Once you're done playing around with the examples above, you probably noticed that the button above is much easier to click with your cursor than the lower one. This applies equally for mice, trackpads, and those little red torturing devices on all ThinkPads.
Perhaps more importantly, and notably impossible for webpages to demonstrate, the second point can be seen in action when your maximized window has a scrollbar: You can simply flick your cursor all the way to the right and start scrolling. You don't have to concentrate on stopping the cursor in time, to avoid overshooting. The edge of the screen will stop the cursor, effectively making the scollbar infinitely wide to the right.
That's Fitts's law in action for you.
New Kids on the Block
Oh, how my sis loved them. But I'm not talking here about questionable taste of music. I'm talking first and foremost about the iPad. While all kinds of touchscreen devices have been around for a long time, in all shapes and sizes, the launch of iPad really got the hype for slate-thingies all over the media. This got me thinking...
These touchscreen devices break the law. They act like Fitts's law doesn't apply to them.
And it doesn't, with good reason. What has been one of the cornerstones of desktop design, the edges and corners of the screen totally lose their magical properties. While a pixel all the way to the bottom right corner of the screen is easy-peasy to click on with a mouse, it's nearly impossible to tap on it accurately with your finger. What previously has been the absolute sweetspot for mice, has become totally unusable with fingers.
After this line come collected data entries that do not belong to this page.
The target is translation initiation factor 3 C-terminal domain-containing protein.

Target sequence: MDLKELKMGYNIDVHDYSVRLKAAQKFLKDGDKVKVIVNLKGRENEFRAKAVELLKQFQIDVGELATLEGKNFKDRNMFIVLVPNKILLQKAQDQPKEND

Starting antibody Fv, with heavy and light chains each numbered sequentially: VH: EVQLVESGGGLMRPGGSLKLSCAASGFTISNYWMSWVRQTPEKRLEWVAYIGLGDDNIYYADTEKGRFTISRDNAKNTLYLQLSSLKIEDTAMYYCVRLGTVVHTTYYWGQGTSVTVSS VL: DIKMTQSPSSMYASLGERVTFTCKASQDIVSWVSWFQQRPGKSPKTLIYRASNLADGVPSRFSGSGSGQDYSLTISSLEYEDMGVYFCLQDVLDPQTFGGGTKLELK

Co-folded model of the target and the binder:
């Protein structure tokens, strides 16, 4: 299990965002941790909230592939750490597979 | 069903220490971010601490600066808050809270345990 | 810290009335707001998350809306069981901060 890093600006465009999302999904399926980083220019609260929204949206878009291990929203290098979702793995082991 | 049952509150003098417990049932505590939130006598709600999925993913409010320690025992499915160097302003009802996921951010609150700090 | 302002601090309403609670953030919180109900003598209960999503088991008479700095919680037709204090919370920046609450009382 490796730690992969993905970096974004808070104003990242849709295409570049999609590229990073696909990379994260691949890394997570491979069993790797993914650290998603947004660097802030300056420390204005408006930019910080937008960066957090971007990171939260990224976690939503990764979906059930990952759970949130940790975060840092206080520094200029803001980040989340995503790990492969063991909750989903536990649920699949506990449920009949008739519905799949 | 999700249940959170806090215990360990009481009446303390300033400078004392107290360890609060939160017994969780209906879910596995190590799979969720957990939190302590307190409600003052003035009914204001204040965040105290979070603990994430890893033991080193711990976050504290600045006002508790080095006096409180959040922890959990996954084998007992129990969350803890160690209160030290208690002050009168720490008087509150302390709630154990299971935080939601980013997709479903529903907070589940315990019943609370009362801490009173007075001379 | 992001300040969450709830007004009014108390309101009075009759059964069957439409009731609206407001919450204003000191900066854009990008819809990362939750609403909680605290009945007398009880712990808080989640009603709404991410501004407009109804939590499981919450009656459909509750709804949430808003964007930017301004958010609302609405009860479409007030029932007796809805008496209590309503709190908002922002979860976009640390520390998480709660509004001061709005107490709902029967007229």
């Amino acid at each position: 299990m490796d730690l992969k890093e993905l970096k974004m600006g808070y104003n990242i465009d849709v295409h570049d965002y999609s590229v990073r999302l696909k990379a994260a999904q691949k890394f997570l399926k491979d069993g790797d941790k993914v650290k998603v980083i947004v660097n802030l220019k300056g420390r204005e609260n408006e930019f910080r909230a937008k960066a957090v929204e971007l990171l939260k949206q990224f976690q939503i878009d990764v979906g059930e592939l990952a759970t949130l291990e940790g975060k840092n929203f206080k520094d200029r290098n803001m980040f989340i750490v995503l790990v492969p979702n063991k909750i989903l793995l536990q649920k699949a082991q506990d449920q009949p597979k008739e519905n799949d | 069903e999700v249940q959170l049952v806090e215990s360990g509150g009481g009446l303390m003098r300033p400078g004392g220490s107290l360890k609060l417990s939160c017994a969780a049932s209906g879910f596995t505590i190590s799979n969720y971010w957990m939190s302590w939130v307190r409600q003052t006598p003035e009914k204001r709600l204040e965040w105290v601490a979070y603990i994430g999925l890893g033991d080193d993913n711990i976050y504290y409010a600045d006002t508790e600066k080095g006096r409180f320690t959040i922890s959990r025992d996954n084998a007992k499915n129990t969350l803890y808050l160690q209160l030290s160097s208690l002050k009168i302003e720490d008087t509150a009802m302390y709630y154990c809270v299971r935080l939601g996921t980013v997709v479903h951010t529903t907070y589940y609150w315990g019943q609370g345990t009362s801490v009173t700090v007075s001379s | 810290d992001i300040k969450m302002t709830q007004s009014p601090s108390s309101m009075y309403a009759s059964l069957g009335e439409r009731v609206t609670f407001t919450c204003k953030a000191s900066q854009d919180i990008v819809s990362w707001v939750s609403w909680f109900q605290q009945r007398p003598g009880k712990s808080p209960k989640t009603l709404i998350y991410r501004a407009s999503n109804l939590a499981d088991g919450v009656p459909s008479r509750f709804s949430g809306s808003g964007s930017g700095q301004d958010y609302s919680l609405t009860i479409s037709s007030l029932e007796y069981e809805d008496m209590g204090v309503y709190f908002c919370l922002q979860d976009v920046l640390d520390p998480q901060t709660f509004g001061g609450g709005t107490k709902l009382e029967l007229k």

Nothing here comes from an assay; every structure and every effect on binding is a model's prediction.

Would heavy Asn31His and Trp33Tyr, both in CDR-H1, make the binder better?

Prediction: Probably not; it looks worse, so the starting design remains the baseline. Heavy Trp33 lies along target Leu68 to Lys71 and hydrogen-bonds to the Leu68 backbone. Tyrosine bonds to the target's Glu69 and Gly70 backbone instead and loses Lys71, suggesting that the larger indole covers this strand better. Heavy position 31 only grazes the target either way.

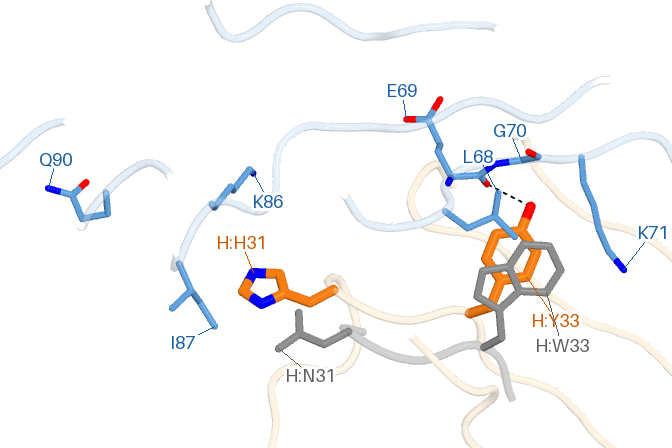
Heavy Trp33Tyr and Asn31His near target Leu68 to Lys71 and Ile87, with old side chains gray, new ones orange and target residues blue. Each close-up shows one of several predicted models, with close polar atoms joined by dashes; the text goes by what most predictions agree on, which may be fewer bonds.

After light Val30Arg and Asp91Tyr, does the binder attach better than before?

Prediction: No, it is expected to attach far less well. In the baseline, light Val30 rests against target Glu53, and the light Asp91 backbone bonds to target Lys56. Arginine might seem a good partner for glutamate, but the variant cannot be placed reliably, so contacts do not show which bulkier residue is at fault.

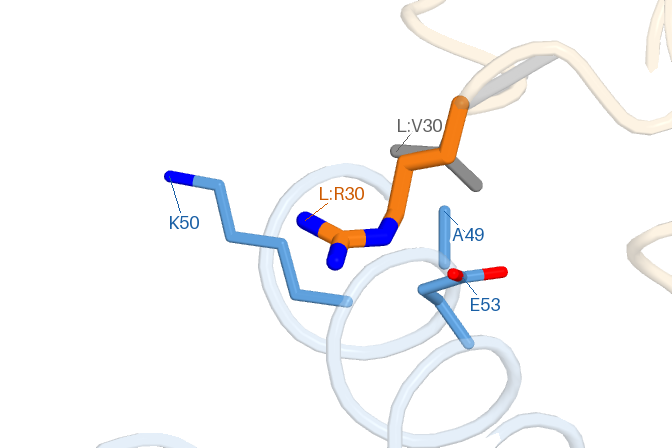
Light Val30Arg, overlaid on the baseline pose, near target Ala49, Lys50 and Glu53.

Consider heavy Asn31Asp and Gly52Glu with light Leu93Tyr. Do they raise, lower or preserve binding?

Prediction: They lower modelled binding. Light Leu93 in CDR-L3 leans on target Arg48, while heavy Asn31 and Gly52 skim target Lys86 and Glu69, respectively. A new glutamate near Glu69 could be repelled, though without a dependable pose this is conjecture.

Also, something interesting has happened to successive actions on the same place. If you have just clicked a button with your mouse, it's very easy and fast to click it again. But, with your finger, it's not as fast to re-tap something, since you always lift your finger and thus reset your aim each and every time.
On the other hand, if the button moves to a random location after each click, it's very easy to find and tap it with your finger, while it's laborous to aim and hit with your mouse.
This kind of hand-eye coordination is something that you have practiced since you were born. Nay. This is what primates have been practicing the last 85 million years! The last 40 years of mousing history is nothing compared.
That's what I'm going to call my alternative; Fat's law. This law is much easier to remember than Fitts's law. This should be reason enough for everyone be happier. Fat's law states:
Larger things are harder to miss.
There. That's it. Forget relative distance or mathematic formulae. The bigger it is, the easier it is to hit, period.
The reason why Apple thinks the iPad keyboard is so great, while it's simply an upscaled iPhone keyboard? Exactly for that reason - it's upscaled. Ever thought why those cellphones for the elderly have such big buttons and fonts?
I'm not saying Fitts's law is old, gone and to be forgotten. Not at all. It should be noted that the desktop as a platform is not dead, and continues to be not-dead for a good amount of years in the future.
I'm saying that since we will start having more and more touch devices, developers need to take this into consideration. And those of you thinking of directly porting an application from a mouse environment into a touch environment – please, don't bother.